--- START ---
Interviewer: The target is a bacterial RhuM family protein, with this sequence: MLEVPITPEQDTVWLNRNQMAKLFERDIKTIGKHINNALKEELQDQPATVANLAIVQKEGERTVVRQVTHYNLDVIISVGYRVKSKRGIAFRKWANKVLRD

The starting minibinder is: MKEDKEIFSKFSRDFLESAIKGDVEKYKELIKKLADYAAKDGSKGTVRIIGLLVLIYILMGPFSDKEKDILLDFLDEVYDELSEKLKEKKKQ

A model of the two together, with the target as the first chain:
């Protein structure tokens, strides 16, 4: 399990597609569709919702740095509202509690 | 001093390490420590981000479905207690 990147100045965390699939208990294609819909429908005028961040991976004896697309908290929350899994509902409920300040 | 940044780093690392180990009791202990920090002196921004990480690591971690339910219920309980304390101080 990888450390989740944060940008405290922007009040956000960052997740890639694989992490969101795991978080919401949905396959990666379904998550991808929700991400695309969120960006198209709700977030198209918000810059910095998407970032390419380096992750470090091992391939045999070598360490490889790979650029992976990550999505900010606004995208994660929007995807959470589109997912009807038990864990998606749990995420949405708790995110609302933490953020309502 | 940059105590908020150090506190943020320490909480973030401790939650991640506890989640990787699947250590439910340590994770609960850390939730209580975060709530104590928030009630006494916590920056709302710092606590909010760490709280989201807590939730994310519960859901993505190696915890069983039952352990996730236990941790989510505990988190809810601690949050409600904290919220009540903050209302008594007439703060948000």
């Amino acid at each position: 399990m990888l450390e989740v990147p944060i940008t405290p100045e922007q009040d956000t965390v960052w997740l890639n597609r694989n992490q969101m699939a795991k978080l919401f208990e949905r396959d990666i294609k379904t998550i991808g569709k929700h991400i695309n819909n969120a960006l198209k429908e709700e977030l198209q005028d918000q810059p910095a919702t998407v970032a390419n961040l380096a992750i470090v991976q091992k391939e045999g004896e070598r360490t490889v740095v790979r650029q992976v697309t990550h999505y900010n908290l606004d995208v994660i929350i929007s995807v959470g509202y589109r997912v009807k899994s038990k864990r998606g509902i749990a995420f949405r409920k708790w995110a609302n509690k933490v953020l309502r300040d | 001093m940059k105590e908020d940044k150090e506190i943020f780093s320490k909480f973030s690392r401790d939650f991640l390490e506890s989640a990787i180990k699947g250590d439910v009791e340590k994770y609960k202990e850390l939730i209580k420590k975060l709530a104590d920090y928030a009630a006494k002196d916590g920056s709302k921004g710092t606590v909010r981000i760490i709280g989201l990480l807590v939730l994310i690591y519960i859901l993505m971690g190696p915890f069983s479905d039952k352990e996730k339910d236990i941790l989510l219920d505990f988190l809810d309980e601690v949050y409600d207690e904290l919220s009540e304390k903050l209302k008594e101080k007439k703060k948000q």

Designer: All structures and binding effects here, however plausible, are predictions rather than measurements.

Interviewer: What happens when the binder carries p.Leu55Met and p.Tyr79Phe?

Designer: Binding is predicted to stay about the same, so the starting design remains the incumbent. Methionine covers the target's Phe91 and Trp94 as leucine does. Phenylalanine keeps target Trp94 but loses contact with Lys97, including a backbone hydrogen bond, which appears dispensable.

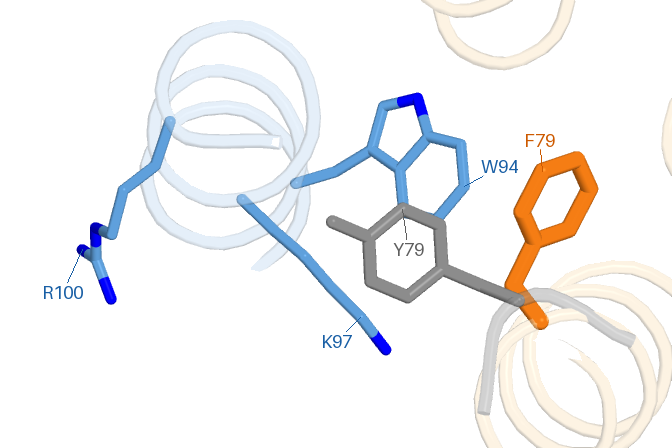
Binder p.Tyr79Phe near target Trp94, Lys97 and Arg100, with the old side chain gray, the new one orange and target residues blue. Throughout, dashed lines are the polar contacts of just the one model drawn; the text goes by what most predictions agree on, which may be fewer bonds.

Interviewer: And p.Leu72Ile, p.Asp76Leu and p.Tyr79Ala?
--- END ---
--- START ---
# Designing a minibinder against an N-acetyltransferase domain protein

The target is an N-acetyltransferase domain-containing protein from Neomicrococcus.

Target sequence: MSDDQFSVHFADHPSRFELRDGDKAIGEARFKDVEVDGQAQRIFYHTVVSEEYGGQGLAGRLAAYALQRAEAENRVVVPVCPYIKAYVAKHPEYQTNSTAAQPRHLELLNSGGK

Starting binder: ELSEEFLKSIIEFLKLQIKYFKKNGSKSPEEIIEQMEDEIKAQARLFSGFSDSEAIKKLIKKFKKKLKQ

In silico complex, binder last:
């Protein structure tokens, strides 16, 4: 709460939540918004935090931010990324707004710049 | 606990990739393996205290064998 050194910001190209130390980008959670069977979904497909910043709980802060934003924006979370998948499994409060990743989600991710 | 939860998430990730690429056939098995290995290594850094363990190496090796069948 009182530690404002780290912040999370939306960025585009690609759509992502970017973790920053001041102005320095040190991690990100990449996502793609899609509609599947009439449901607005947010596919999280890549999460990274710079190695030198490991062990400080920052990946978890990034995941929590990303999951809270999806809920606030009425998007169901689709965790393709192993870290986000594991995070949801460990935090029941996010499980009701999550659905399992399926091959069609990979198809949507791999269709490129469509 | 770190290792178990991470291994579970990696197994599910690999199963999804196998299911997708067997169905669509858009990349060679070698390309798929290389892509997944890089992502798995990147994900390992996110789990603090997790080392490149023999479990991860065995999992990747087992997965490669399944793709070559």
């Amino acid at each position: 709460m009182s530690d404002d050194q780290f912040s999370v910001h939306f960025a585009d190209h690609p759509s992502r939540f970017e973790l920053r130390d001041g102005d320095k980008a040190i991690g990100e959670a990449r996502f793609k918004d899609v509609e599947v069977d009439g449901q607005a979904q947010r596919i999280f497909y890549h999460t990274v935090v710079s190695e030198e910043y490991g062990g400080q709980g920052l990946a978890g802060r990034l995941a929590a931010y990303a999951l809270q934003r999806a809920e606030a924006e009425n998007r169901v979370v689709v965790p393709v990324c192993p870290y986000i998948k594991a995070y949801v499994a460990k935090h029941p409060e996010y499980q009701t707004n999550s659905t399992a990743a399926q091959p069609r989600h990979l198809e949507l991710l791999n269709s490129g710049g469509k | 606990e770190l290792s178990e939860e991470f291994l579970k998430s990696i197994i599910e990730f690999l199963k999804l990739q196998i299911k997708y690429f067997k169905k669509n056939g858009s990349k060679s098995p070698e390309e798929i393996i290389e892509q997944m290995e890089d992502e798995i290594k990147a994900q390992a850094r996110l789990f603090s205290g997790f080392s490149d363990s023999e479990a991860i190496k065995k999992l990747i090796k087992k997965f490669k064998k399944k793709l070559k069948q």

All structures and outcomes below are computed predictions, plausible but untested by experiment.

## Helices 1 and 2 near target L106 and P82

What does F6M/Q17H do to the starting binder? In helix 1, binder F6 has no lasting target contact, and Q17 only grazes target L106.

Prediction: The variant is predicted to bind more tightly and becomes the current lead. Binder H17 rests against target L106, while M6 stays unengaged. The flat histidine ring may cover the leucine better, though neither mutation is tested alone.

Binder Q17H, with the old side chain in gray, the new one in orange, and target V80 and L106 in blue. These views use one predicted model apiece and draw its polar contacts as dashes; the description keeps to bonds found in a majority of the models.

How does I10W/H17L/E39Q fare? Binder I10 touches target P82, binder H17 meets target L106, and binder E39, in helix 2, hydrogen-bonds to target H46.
--- END ---
| Prompt |
Keeping every character as it is, restate the lines above that run from the line with "Interviewer: The target" through the line with "16, 4: 399990597609569709919702740095509202509690", both included, and nothing else.

| Result for this exercise |
Interviewer: The target is a bacterial RhuM family protein, with this sequence: MLEVPITPEQDTVWLNRNQMAKLFERDIKTIGKHINNALKEELQDQPATVANLAIVQKEGERTVVRQVTHYNLDVIISVGYRVKSKRGIAFRKWANKVLRD

The starting minibinder is: MKEDKEIFSKFSRDFLESAIKGDVEKYKELIKKLADYAAKDGSKGTVRIIGLLVLIYILMGPFSDKEKDILLDFLDEVYDELSEKLKEKKKQ

A model of the two together, with the target as the first chain:
């Protein structure tokens, strides 16, 4: 399990597609569709919702740095509202509690 | 001093390490420590981000479905207690 990147100045965390699939208990294609819909429908005028961040991976004896697309908290929350899994509902409920300040 | 940044780093690392180990009791202990920090002196921004990480690591971690339910219920309980304390101080 990888450390989740944060940008405290922007009040956000960052997740890639694989992490969101795991978080919401949905396959990666379904998550991808929700991400695309969120960006198209709700977030198209918000810059910095998407970032390419380096992750470090091992391939045999070598360490490889790979650029992976990550999505900010606004995208994660929007995807959470589109997912009807038990864990998606749990995420949405708790995110609302933490953020309502 | 940059105590908020150090506190943020320490909480973030401790939650991640506890989640990787699947250590439910340590994770609960850390939730209580975060709530104590928030009630006494916590920056709302710092606590909010760490709280989201807590939730994310519960859901993505190696915890069983039952352990996730236990941790989510505990988190809810601690949050409600904290919220009540903050209302008594007439703060948000």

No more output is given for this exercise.